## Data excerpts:
◆ ◆ ◆ ◆

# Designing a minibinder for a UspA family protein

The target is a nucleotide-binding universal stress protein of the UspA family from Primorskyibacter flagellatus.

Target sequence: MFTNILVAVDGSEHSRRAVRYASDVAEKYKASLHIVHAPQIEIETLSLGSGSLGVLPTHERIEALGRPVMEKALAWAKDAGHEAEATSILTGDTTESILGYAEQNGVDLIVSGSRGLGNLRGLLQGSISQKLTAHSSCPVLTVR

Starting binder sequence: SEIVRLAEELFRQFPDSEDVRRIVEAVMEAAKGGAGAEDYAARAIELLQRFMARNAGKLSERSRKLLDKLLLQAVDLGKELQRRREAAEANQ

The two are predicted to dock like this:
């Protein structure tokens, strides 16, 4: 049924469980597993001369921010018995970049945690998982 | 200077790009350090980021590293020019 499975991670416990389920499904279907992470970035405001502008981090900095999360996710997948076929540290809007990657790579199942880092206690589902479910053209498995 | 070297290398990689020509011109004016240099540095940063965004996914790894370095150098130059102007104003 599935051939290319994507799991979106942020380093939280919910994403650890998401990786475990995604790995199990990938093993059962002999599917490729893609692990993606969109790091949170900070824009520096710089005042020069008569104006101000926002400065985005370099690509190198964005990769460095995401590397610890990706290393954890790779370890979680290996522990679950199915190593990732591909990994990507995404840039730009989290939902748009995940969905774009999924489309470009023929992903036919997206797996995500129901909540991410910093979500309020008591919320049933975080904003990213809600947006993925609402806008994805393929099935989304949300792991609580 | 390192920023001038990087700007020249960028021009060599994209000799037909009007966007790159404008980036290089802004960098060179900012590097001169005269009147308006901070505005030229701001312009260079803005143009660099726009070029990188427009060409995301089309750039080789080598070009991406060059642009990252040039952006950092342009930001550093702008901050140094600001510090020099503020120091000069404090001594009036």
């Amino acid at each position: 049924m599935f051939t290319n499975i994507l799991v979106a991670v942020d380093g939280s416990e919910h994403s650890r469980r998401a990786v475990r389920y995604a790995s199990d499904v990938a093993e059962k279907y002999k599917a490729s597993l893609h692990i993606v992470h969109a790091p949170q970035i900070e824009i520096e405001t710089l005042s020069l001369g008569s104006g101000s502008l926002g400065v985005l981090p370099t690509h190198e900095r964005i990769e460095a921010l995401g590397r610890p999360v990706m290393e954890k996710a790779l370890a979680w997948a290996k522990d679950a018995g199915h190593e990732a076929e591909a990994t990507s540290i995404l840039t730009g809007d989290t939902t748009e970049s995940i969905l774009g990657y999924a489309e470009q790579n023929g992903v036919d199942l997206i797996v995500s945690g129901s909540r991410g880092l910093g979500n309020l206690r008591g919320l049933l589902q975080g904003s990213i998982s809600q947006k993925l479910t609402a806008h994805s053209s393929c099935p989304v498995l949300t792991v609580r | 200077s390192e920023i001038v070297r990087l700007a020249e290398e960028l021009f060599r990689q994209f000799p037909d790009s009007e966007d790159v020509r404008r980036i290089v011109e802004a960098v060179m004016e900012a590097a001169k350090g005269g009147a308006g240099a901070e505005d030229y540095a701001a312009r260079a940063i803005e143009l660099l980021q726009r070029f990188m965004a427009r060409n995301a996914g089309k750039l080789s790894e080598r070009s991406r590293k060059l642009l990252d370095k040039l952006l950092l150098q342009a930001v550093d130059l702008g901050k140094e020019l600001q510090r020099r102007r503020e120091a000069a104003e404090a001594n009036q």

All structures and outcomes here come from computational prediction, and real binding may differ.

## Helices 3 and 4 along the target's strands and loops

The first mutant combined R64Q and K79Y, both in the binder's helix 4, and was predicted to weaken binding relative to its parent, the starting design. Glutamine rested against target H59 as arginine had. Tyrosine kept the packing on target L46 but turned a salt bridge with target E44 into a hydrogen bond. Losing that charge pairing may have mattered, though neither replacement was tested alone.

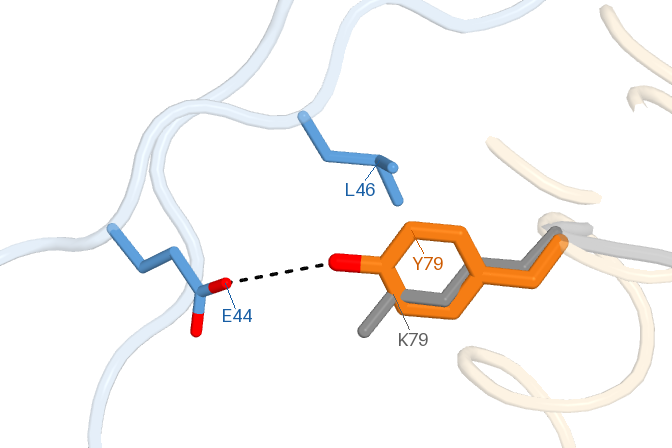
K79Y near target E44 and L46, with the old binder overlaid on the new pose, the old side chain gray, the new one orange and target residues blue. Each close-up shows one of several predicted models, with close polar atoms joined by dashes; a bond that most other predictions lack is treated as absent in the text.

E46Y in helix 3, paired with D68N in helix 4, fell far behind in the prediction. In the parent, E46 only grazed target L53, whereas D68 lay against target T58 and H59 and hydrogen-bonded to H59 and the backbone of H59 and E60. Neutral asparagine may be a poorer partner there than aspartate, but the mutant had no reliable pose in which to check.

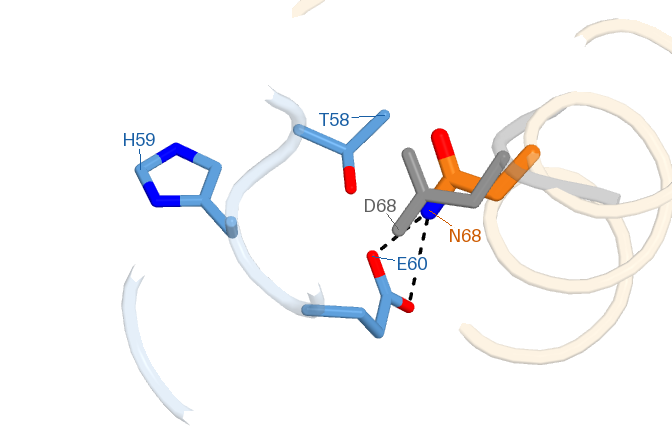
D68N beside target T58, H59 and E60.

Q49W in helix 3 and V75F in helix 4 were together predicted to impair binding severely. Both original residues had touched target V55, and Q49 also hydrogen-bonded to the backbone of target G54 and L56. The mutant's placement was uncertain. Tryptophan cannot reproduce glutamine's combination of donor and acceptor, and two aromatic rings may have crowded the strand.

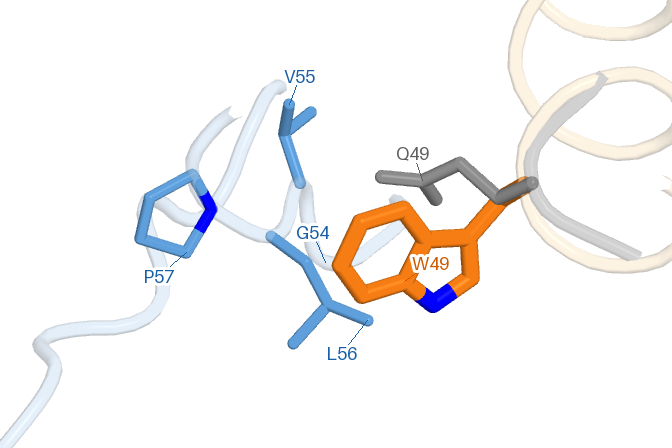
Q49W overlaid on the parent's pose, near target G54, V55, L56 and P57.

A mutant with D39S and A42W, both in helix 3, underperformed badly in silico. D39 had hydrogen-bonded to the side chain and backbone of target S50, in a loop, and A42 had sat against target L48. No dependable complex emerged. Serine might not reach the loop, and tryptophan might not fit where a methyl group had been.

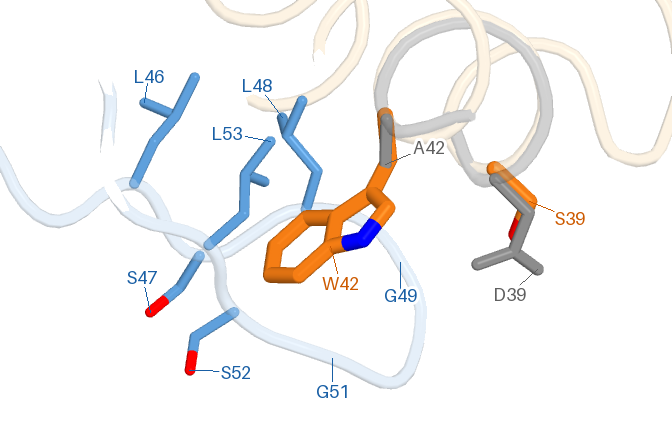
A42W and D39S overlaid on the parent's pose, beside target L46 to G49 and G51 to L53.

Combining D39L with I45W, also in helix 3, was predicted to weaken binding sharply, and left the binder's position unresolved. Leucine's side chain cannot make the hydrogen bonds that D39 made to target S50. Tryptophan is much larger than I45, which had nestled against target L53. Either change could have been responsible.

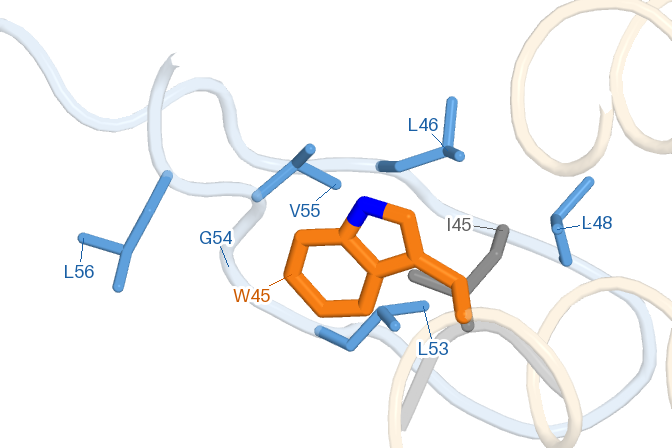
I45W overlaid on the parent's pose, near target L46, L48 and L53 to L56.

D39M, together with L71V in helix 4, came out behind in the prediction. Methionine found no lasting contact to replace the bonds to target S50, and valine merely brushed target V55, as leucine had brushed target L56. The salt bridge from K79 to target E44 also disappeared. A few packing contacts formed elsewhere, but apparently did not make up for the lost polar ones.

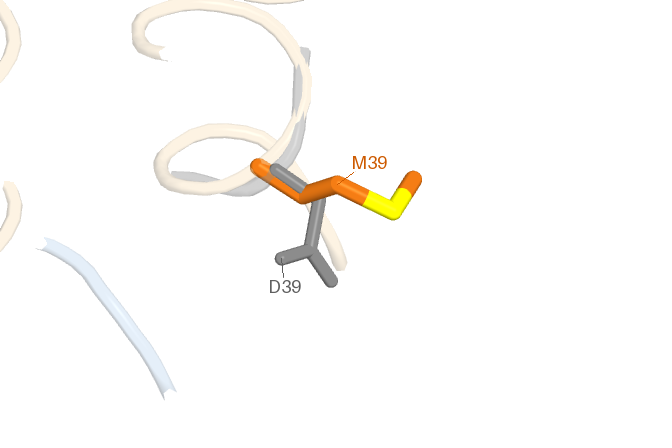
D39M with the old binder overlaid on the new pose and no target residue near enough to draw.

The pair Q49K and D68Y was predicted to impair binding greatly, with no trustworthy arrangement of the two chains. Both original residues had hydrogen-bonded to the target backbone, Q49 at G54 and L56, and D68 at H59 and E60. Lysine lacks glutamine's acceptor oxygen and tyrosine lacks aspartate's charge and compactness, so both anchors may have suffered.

◆ ◆ ◆ ◆

## Work order:
Word for word, quote the lines above. Omit the pictures.

## Solution:
# Designing a minibinder for a UspA family protein

The target is a nucleotide-binding universal stress protein of the UspA family from Primorskyibacter flagellatus.

Target sequence: MFTNILVAVDGSEHSRRAVRYASDVAEKYKASLHIVHAPQIEIETLSLGSGSLGVLPTHERIEALGRPVMEKALAWAKDAGHEAEATSILTGDTTESILGYAEQNGVDLIVSGSRGLGNLRGLLQGSISQKLTAHSSCPVLTVR

Starting binder sequence: SEIVRLAEELFRQFPDSEDVRRIVEAVMEAAKGGAGAEDYAARAIELLQRFMARNAGKLSERSRKLLDKLLLQAVDLGKELQRRREAAEANQ

The two are predicted to dock like this:
């Protein structure tokens, strides 16, 4: 049924469980597993001369921010018995970049945690998982 | 200077790009350090980021590293020019 499975991670416990389920499904279907992470970035405001502008981090900095999360996710997948076929540290809007990657790579199942880092206690589902479910053209498995 | 070297290398990689020509011109004016240099540095940063965004996914790894370095150098130059102007104003 599935051939290319994507799991979106942020380093939280919910994403650890998401990786475990995604790995199990990938093993059962002999599917490729893609692990993606969109790091949170900070824009520096710089005042020069008569104006101000926002400065985005370099690509190198964005990769460095995401590397610890990706290393954890790779370890979680290996522990679950199915190593990732591909990994990507995404840039730009989290939902748009995940969905774009999924489309470009023929992903036919997206797996995500129901909540991410910093979500309020008591919320049933975080904003990213809600947006993925609402806008994805393929099935989304949300792991609580 | 390192920023001038990087700007020249960028021009060599994209000799037909009007966007790159404008980036290089802004960098060179900012590097001169005269009147308006901070505005030229701001312009260079803005143009660099726009070029990188427009060409995301089309750039080789080598070009991406060059642009990252040039952006950092342009930001550093702008901050140094600001510090020099503020120091000069404090001594009036």
């Amino acid at each position: 049924m599935f051939t290319n499975i994507l799991v979106a991670v942020d380093g939280s416990e919910h994403s650890r469980r998401a990786v475990r389920y995604a790995s199990d499904v990938a093993e059962k279907y002999k599917a490729s597993l893609h692990i993606v992470h969109a790091p949170q970035i900070e824009i520096e405001t710089l005042s020069l001369g008569s104006g101000s502008l926002g400065v985005l981090p370099t690509h190198e900095r964005i990769e460095a921010l995401g590397r610890p999360v990706m290393e954890k996710a790779l370890a979680w997948a290996k522990d679950a018995g199915h190593e990732a076929e591909a990994t990507s540290i995404l840039t730009g809007d989290t939902t748009e970049s995940i969905l774009g990657y999924a489309e470009q790579n023929g992903v036919d199942l997206i797996v995500s945690g129901s909540r991410g880092l910093g979500n309020l206690r008591g919320l049933l589902q975080g904003s990213i998982s809600q947006k993925l479910t609402a806008h994805s053209s393929c099935p989304v498995l949300t792991v609580r | 200077s390192e920023i001038v070297r990087l700007a020249e290398e960028l021009f060599r990689q994209f000799p037909d790009s009007e966007d790159v020509r404008r980036i290089v011109e802004a960098v060179m004016e900012a590097a001169k350090g005269g009147a308006g240099a901070e505005d030229y540095a701001a312009r260079a940063i803005e143009l660099l980021q726009r070029f990188m965004a427009r060409n995301a996914g089309k750039l080789s790894e080598r070009s991406r590293k060059l642009l990252d370095k040039l952006l950092l150098q342009a930001v550093d130059l702008g901050k140094e020019l600001q510090r020099r102007r503020e120091a000069a104003e404090a001594n009036q």

All structures and outcomes here come from computational prediction, and real binding may differ.

## Helices 3 and 4 along the target's strands and loops

The first mutant combined R64Q and K79Y, both in the binder's helix 4, and was predicted to weaken binding relative to its parent, the starting design. Glutamine rested against target H59 as arginine had. Tyrosine kept the packing on target L46 but turned a salt bridge with target E44 into a hydrogen bond. Losing that charge pairing may have mattered, though neither replacement was tested alone.

K79Y near target E44 and L46, with the old binder overlaid on the new pose, the old side chain gray, the new one orange and target residues blue. Each close-up shows one of several predicted models, with close polar atoms joined by dashes; a bond that most other predictions lack is treated as absent in the text.

E46Y in helix 3, paired with D68N in helix 4, fell far behind in the prediction. In the parent, E46 only grazed target L53, whereas D68 lay against target T58 and H59 and hydrogen-bonded to H59 and the backbone of H59 and E60. Neutral asparagine may be a poorer partner there than aspartate, but the mutant had no reliable pose in which to check.

D68N beside target T58, H59 and E60.

Q49W in helix 3 and V75F in helix 4 were together predicted to impair binding severely. Both original residues had touched target V55, and Q49 also hydrogen-bonded to the backbone of target G54 and L56. The mutant's placement was uncertain. Tryptophan cannot reproduce glutamine's combination of donor and acceptor, and two aromatic rings may have crowded the strand.

Q49W overlaid on the parent's pose, near target G54, V55, L56 and P57.

A mutant with D39S and A42W, both in helix 3, underperformed badly in silico. D39 had hydrogen-bonded to the side chain and backbone of target S50, in a loop, and A42 had sat against target L48. No dependable complex emerged. Serine might not reach the loop, and tryptophan might not fit where a methyl group had been.

A42W and D39S overlaid on the parent's pose, beside target L46 to G49 and G51 to L53.

Combining D39L with I45W, also in helix 3, was predicted to weaken binding sharply, and left the binder's position unresolved. Leucine's side chain cannot make the hydrogen bonds that D39 made to target S50. Tryptophan is much larger than I45, which had nestled against target L53. Either change could have been responsible.

I45W overlaid on the parent's pose, near target L46, L48 and L53 to L56.

D39M, together with L71V in helix 4, came out behind in the prediction. Methionine found no lasting contact to replace the bonds to target S50, and valine merely brushed target V55, as leucine had brushed target L56. The salt bridge from K79 to target E44 also disappeared. A few packing contacts formed elsewhere, but apparently did not make up for the lost polar ones.

D39M with the old binder overlaid on the new pose and no target residue near enough to draw.

The pair Q49K and D68Y was predicted to impair binding greatly, with no trustworthy arrangement of the two chains. Both original residues had hydrogen-bonded to the target backbone, Q49 at G54 and L56, and D68 at H59 and E60. Lysine lacks glutamine's acceptor oxygen and tyrosine lacks aspartate's charge and compactness, so both anchors may have suffered.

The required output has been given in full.